One of the most significant opportunities of working with FROGBEAR was the development of workflows for processing large batches of content. In collaboration with the FROGBEAR project team and Danielle Bugeaud, then Cataloguing and Metadata Librarian liaison for cIRcle, the cIRcle team designed a metadata template spreadsheet with the purpose of enabling field researchers to capture and record structured metadata for their content in a format that supported processing large batch content uploads to the cIRcle repository. This template has since become our go-to tool for collaborating with content providers seeking to deposit more than 10 items at a time.

Composite image of a full painted mural at the Middle Avataṃsaka Monastery in China, depicting the courts of the Ten Courts of the Yama Kings surrounded by soldiers, officiants, and psychopomps.Composite image by Hannibal Taubes

Meaningful metadata

FROGBEAR is also the largest collection in cIRcle featuring non-English metadata. Many of the objects and sites recorded had long complex histories resulting in lost, altered, or variant names in different languages, and forms of language, over long periods of time and across multiple geographic locations. Primarily designed to describe traditional scholarly outputs in Western languages such as theses and published articles, cIRcle metadata standards could not fully reflect the nuances of these objects nor did cIRcle staff have the subject matter and language expertise to ensure appropriate quality control for the descriptions.  Working in collaboration with Danielle Bugeaud and the FROGBEAR team, the cIRcle project lead, Tara Stephens-Kyte, and then Work Learn student Mariah Gastaldo, developed extensive support materials to guide metadata creation by FROGBEAR’s researchers, including instructions on how to create devised titles which are commonly used in instances where there is no formal name on the resource itself or where other issues make applying a formal title challenging. These instructions have also informed other partnership projects, such as the Making Research Accessible initiative when Downtown-Eastside community-generated materials were digitized and added to cIRcle.

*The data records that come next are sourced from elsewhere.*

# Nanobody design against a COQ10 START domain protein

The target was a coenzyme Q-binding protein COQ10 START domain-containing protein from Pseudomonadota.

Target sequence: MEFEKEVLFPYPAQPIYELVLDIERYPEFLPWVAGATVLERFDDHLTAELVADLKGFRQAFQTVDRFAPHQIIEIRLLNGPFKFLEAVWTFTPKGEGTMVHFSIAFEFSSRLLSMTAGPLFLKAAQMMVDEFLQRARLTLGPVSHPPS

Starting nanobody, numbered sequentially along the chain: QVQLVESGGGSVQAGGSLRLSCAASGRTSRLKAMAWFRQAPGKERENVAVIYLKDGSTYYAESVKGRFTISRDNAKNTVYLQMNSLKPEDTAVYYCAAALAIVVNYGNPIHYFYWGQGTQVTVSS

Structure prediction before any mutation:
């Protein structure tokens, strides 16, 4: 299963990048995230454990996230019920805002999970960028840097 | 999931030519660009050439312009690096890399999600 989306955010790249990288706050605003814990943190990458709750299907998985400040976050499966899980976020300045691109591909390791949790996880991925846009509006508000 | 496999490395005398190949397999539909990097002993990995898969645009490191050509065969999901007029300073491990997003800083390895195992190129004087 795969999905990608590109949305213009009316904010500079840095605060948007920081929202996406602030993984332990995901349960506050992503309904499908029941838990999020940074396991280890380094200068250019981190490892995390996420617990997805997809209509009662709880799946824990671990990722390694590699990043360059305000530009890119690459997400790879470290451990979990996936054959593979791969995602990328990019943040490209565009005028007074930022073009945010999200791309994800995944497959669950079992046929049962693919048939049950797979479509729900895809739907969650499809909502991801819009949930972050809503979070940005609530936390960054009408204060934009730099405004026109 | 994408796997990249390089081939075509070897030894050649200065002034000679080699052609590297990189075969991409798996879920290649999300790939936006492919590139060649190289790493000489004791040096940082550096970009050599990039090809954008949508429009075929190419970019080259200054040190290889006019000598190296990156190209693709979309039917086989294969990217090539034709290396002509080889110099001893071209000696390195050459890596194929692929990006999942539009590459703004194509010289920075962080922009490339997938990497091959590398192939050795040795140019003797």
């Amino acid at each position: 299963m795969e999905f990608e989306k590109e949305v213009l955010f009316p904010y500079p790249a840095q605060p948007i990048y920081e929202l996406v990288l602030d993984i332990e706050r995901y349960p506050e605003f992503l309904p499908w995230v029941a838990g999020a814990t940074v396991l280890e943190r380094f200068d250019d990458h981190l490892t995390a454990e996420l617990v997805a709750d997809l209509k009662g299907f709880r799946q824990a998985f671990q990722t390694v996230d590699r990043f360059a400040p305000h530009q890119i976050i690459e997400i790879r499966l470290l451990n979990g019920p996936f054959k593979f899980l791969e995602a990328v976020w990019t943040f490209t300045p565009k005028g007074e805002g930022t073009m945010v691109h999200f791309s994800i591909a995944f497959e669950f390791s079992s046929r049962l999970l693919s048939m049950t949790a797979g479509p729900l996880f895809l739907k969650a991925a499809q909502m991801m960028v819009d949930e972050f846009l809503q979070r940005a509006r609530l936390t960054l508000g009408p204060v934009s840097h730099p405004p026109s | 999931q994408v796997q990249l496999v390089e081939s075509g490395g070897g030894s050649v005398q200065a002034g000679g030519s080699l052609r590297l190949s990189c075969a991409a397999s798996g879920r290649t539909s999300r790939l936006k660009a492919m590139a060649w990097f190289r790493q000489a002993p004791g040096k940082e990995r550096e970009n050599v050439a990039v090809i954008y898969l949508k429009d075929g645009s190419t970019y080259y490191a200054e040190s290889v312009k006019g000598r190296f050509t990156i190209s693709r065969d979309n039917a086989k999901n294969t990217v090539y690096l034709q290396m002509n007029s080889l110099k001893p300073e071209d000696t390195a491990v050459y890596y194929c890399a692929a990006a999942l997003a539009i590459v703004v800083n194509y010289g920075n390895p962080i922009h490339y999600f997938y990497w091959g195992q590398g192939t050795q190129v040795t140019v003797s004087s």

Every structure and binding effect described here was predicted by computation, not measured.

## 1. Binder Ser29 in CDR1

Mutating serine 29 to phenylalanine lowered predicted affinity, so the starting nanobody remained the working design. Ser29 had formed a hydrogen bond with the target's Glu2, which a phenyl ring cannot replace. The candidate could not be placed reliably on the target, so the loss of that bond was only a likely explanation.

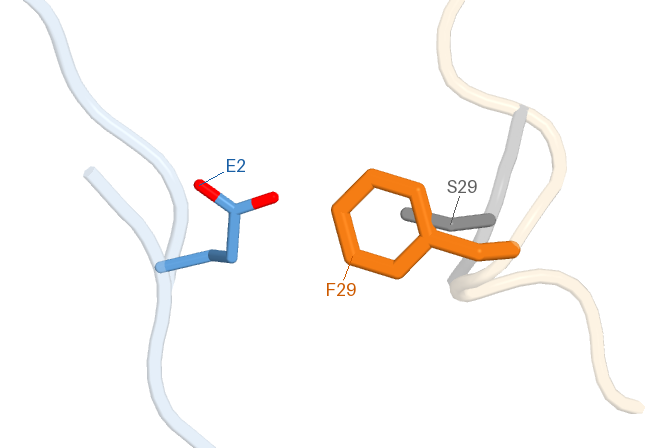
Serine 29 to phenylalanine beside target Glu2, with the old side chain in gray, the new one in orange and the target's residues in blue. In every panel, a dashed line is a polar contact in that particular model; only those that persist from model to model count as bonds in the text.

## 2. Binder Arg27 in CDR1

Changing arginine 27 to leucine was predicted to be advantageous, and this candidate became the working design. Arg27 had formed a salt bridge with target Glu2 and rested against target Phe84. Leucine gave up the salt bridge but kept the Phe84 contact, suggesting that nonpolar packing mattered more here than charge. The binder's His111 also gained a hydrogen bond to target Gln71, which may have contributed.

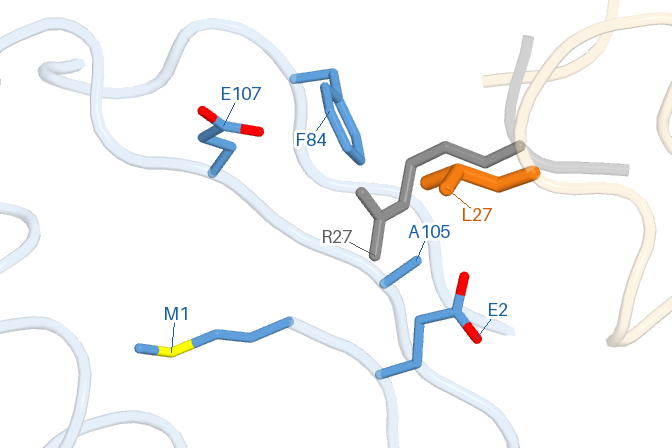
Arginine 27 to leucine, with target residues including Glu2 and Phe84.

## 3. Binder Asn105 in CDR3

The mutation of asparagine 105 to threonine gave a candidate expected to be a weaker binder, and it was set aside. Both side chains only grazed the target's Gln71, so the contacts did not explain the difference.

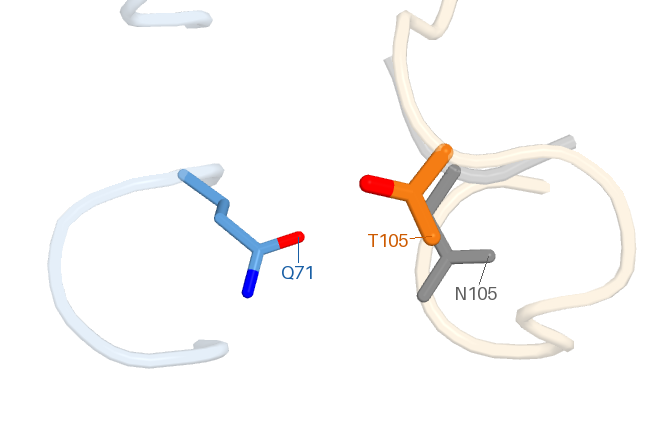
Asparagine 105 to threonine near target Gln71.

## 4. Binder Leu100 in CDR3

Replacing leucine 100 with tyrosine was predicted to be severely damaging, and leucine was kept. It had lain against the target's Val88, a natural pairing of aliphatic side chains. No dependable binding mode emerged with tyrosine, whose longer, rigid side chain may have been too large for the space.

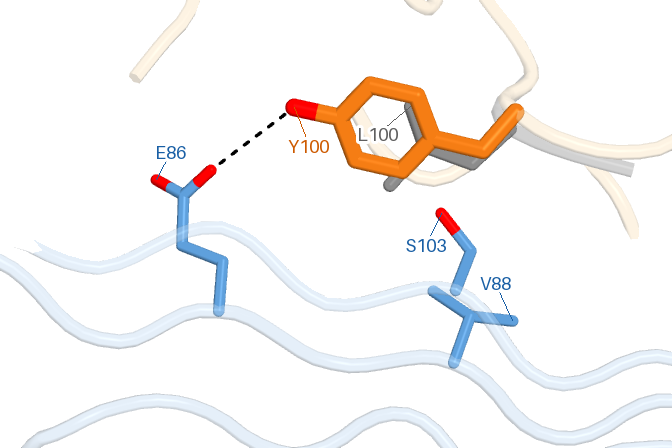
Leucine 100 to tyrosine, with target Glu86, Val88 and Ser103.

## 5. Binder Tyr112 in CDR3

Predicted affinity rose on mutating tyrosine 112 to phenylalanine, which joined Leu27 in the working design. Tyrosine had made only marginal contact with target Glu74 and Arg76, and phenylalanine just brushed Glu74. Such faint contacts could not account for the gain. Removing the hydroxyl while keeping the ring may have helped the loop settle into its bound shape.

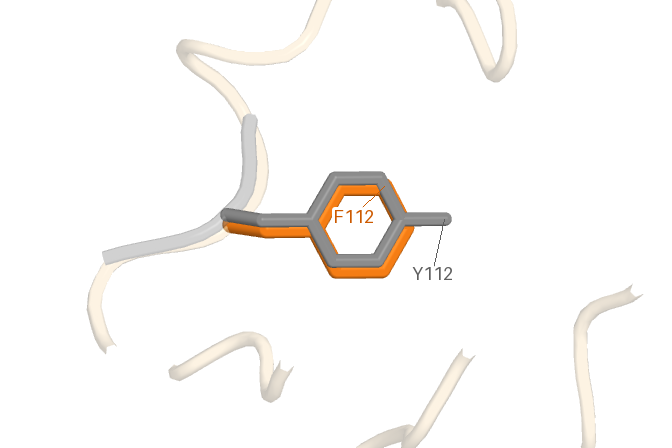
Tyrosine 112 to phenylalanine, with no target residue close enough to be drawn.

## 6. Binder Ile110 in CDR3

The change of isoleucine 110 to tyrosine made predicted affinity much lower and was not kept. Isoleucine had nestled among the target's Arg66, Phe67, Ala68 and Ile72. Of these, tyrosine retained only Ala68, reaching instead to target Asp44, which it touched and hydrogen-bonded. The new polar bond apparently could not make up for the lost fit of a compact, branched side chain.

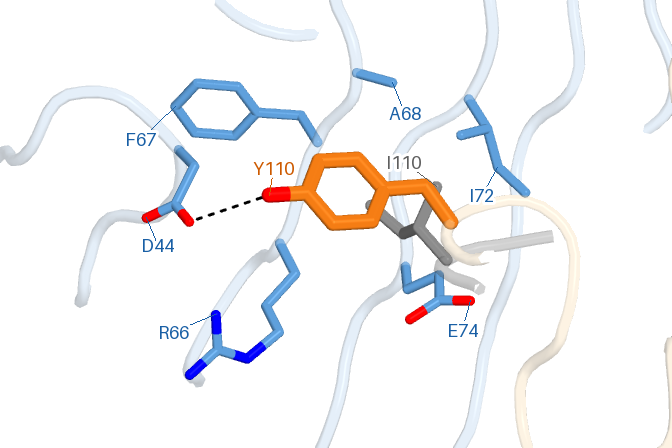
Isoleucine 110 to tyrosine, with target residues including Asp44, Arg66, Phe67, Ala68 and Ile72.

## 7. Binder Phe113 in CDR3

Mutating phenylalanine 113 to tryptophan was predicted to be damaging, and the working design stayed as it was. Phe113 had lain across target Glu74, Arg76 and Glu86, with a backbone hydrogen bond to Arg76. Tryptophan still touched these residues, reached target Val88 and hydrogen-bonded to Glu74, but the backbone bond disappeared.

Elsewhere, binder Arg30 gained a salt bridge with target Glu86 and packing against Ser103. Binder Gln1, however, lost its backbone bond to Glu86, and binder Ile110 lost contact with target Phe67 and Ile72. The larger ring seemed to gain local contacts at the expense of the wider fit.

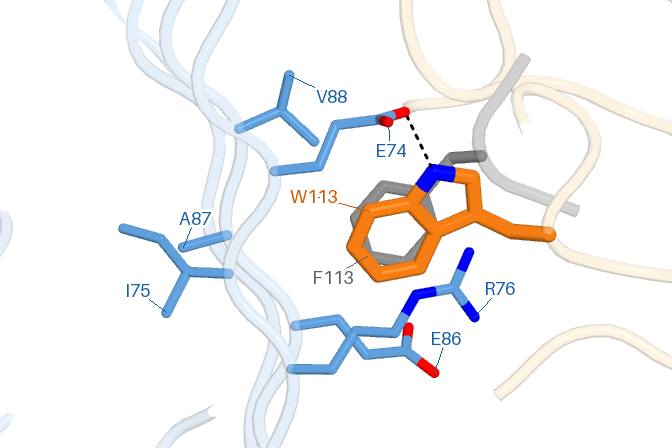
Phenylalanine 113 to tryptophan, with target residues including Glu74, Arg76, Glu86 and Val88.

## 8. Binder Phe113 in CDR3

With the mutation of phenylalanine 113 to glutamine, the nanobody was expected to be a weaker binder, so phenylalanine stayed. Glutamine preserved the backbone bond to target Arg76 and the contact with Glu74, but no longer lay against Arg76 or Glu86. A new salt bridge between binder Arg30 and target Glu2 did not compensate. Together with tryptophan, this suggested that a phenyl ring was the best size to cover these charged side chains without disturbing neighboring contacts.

In addition to the complexities of attempting to standardize metadata and content creation, the FROGBEAR project also necessitated extensive requirements analysis and planning for permissions as individuals responsible for creating metadata were sometimes not those responsible for creating the content nor might they have the authority to permit photography and recording on specific sites or of other individuals. As such, translated versions of licenses such as the Consent to Disclosure of Personal Information were required to accommodate the needs of their field researchers throughout Asia. With FROGBEAR and similar projects in mind, cIRcle updated the cIRcle Non-Exclusive Distribution License in 2021 to include terms for consent to use of image and audiovisual recordings.

Photo depicting the carved and decorated entrance of a cave in the side of a rock face at the Northern Xiangtangshan GrottoesPhoto by Yi Zhang

New partnerships through FROGBEAR

Since first partnering with FROGBEAR six years ago, cIRcle has consulted with numerous other grant-funded research projects using many of the best practices for metadata, content creation, and permissions developed for this collection such as ‘Expertise, Labour, and Mobility in Nepal’s Post-Conflict, Post-Disaster Reconstruction (Reconstructing Nepal Project)’. The cIRcle team has also increased its capacity to support collections with large ongoing or retrospective deposits such as the Database of Religious History and UBC Social Ecological Economic Development Studies Student Reports (SEEDS) using workflows and technical enhancements developed for FROGBEAR. Many of the recommendations that evolved from the FROGBEAR partnership have also informed cIRcle instruction and outreach activities such as the as the 2021 Open Scholarship in Practice session Preparing and Preserving Your Research Outputs : Basics and Beyond.